Adelaide PaulPhiladelphia, Pennsylvania


Red Lodge Clay Center – Short-Term Resident (AIA) 2012

Adelaide Paul was born January 17, 1961 in Berwyn, Pennsylvania. She lived in Addis Ababa, Ethiopia, from 1963 to 1969. She spent the remainder of her formative years in South Orange, New Jersey. She graduated from Columbia High School, Maplewood, New Jersey, in 1979. She spent nine years between graduating high school and embarking on a college education teaching horseback riding, shoveling approximately four hundred thousand pounds of horse manure, starting young race horses, managing a stable, waiting tables and bar tending. Her travels include much of the United Kingdom and other bits of Europe, East Africa, Canada, Mexico and all but eight of the United States. Her passions include dogs and other species, the study of anatomy, animal welfare as both an ethical and philosophical concern, Animal behavior, music, movies, gardening, nature as a cultural construct, books on practically any subject, tattooing as an art form and social construct, fashion as a subversive activity and shopping until dropping at flea markets, junk stores and related venues. Adelaide resides in the Northern Liberties neighborhood of Philadelphia, Pennsylvania. She shares her home with two cats and six dogs.
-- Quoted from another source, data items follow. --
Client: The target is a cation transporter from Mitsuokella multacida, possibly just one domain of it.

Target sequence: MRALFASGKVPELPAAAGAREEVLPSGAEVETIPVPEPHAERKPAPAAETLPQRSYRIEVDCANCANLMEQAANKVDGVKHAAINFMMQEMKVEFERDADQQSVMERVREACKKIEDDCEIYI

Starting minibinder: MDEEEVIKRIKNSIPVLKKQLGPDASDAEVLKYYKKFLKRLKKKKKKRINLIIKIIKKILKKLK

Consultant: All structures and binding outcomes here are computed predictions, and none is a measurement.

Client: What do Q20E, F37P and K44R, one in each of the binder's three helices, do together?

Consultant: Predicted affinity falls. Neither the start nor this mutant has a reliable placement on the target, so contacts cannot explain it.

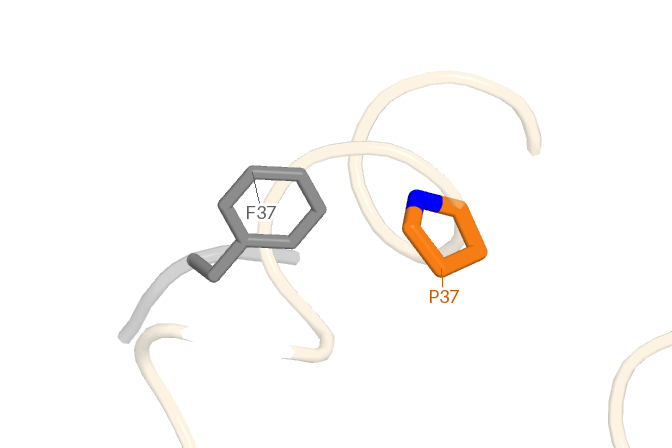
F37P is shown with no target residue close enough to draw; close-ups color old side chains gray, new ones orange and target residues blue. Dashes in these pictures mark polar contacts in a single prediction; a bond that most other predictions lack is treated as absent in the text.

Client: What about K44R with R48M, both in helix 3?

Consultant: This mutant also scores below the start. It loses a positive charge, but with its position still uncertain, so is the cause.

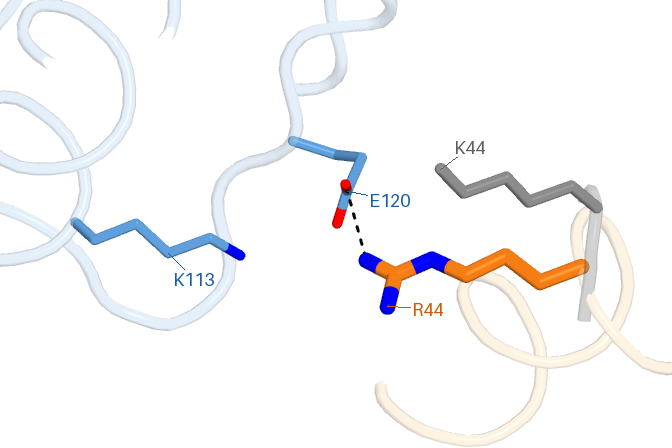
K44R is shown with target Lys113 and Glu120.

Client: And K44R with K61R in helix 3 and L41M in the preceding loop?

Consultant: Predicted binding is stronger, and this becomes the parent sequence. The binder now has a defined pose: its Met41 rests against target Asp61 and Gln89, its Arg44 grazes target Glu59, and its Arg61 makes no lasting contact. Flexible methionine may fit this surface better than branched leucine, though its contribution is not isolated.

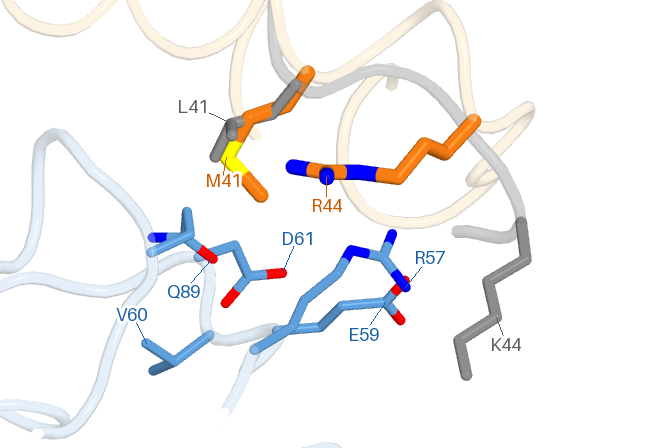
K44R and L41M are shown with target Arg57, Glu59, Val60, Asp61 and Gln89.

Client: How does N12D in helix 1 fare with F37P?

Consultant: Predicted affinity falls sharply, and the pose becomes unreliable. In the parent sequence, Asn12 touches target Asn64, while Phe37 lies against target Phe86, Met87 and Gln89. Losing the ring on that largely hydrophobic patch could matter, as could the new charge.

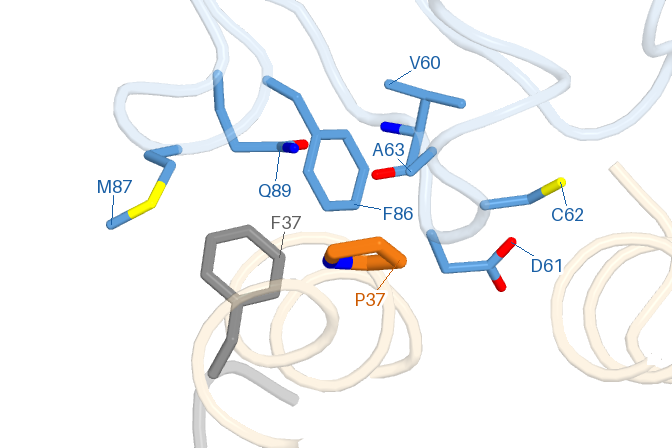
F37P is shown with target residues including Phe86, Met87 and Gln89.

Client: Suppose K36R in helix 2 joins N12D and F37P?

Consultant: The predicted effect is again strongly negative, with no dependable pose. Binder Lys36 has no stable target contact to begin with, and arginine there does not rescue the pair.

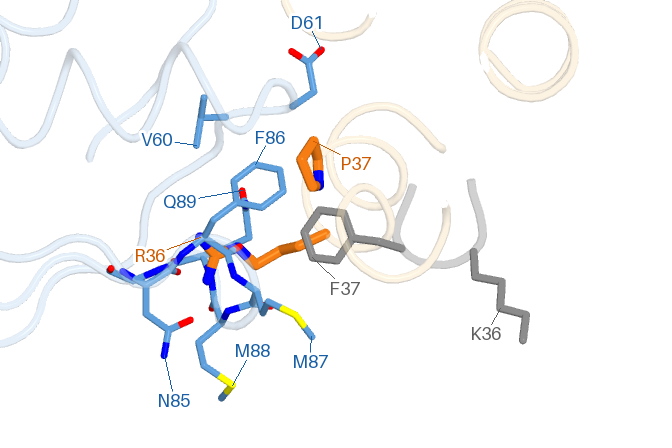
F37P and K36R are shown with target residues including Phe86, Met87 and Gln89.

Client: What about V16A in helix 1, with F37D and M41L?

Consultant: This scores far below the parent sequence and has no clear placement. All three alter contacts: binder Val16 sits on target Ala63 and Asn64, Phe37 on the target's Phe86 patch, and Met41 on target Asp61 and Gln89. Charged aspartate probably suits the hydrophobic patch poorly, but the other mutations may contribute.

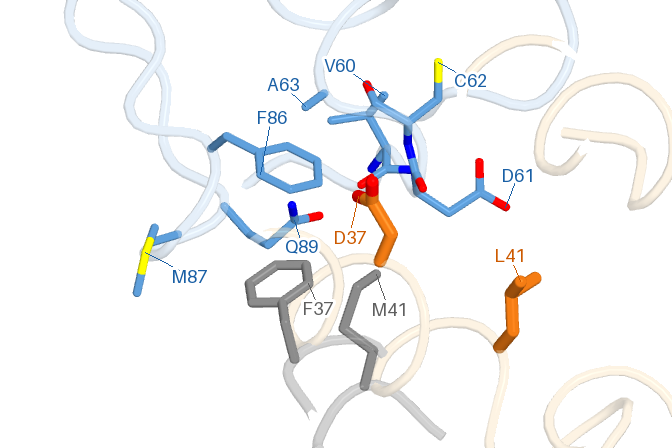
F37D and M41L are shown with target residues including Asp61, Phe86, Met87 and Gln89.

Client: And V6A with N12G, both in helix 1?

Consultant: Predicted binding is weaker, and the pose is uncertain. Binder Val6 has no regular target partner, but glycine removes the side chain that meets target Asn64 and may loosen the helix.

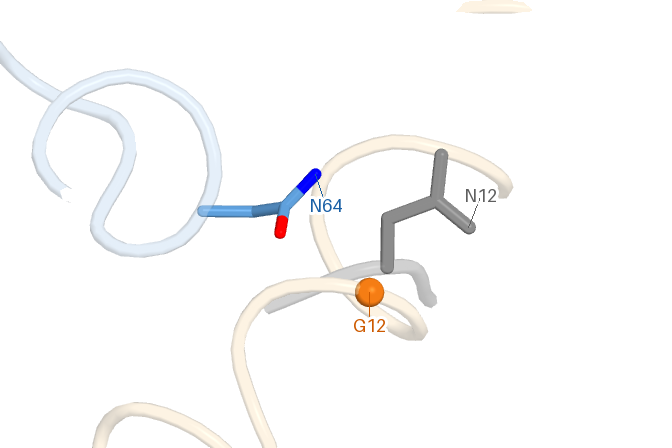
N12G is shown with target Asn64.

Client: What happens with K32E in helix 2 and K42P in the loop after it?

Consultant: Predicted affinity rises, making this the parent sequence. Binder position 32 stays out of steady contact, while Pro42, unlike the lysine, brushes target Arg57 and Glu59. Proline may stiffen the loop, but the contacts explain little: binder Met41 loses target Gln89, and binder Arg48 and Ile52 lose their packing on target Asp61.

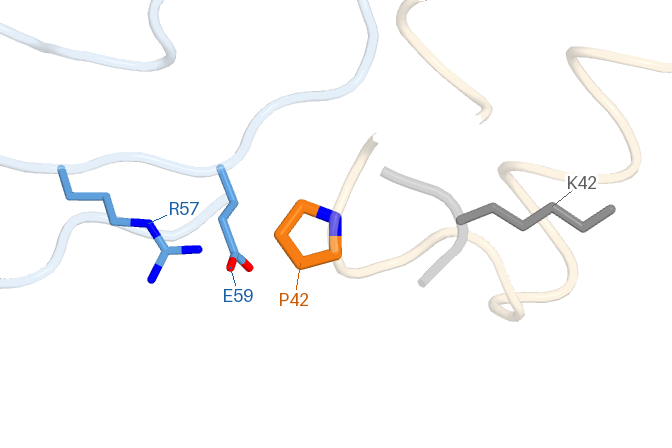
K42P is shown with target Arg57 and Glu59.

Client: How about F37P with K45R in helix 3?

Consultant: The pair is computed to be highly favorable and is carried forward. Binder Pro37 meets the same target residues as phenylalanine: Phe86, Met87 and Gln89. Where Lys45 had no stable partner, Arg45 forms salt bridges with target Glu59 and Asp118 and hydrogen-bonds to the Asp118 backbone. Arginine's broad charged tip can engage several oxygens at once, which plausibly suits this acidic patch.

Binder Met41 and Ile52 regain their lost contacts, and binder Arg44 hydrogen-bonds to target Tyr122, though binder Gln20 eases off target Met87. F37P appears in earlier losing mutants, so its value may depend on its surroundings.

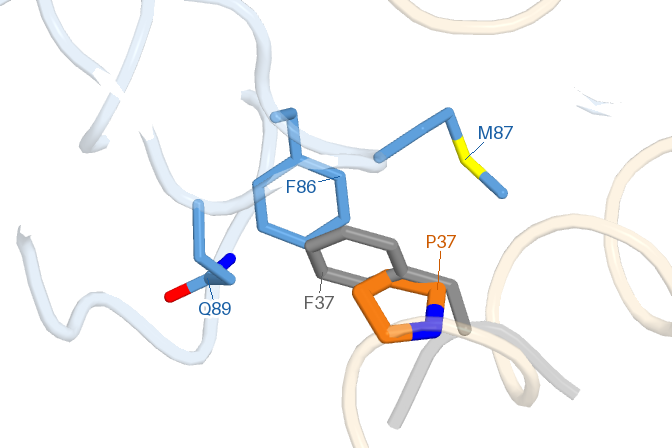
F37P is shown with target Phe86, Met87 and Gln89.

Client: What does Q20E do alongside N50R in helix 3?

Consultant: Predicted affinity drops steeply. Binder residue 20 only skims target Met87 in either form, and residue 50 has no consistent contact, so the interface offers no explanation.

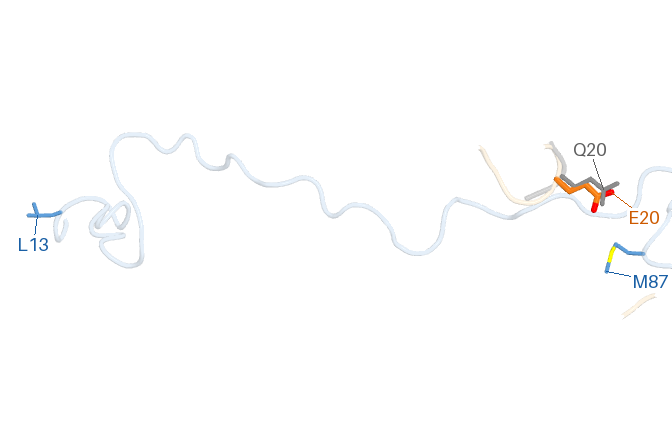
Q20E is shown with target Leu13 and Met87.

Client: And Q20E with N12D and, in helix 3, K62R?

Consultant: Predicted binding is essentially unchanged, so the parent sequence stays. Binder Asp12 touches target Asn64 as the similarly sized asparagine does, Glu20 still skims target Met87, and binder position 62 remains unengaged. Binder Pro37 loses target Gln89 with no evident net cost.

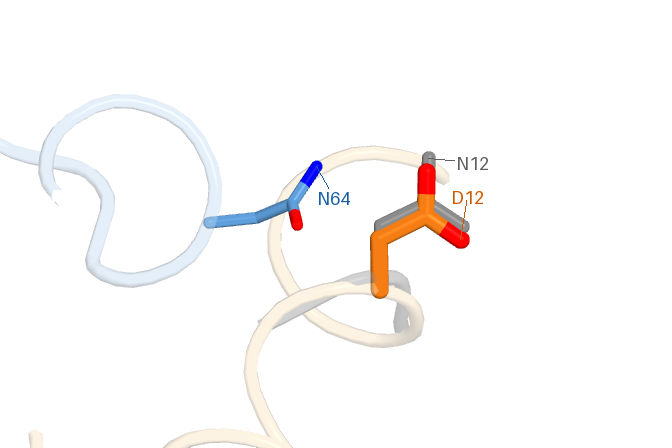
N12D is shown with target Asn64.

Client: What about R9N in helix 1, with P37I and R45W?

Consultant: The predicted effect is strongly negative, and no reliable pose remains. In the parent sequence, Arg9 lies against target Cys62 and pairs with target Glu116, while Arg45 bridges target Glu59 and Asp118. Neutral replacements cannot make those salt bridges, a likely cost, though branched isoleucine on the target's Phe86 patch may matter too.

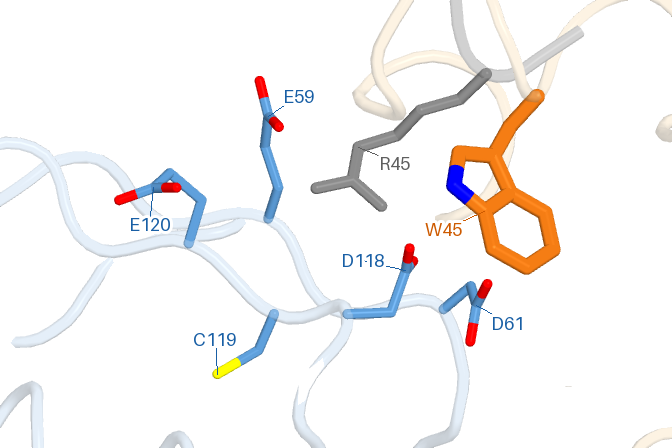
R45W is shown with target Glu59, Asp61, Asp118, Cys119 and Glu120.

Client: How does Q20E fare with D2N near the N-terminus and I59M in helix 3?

In its extremes, American Culture posits an alternately cloyingly sentimental and brutally callous relationship between humans and both domesticated and wild animals. Animals are anthropomorphized in film, fiction and popular culture. They (and their requisite accessories) are hot commodities; like all commodities, they are also disposable.
For the past few years, I have been teaching anatomy to first year veterinary students. On a pragmatic level, rendering a body accurately on the outside is vastly facilitated by understanding the organization of the parts on the inside. What strikes me the most, however, is not how different animals are from humans, but how very similar.
All organisms are dependent upon other species in one way or another; consumption in every sense of the word is integral to life as we know it. I seek to pose questions to the viewer regarding these consumer/consumed/consummated relationships by juxtaposing found and fabricated objects evoking multiple possibilities as to just who is consumed.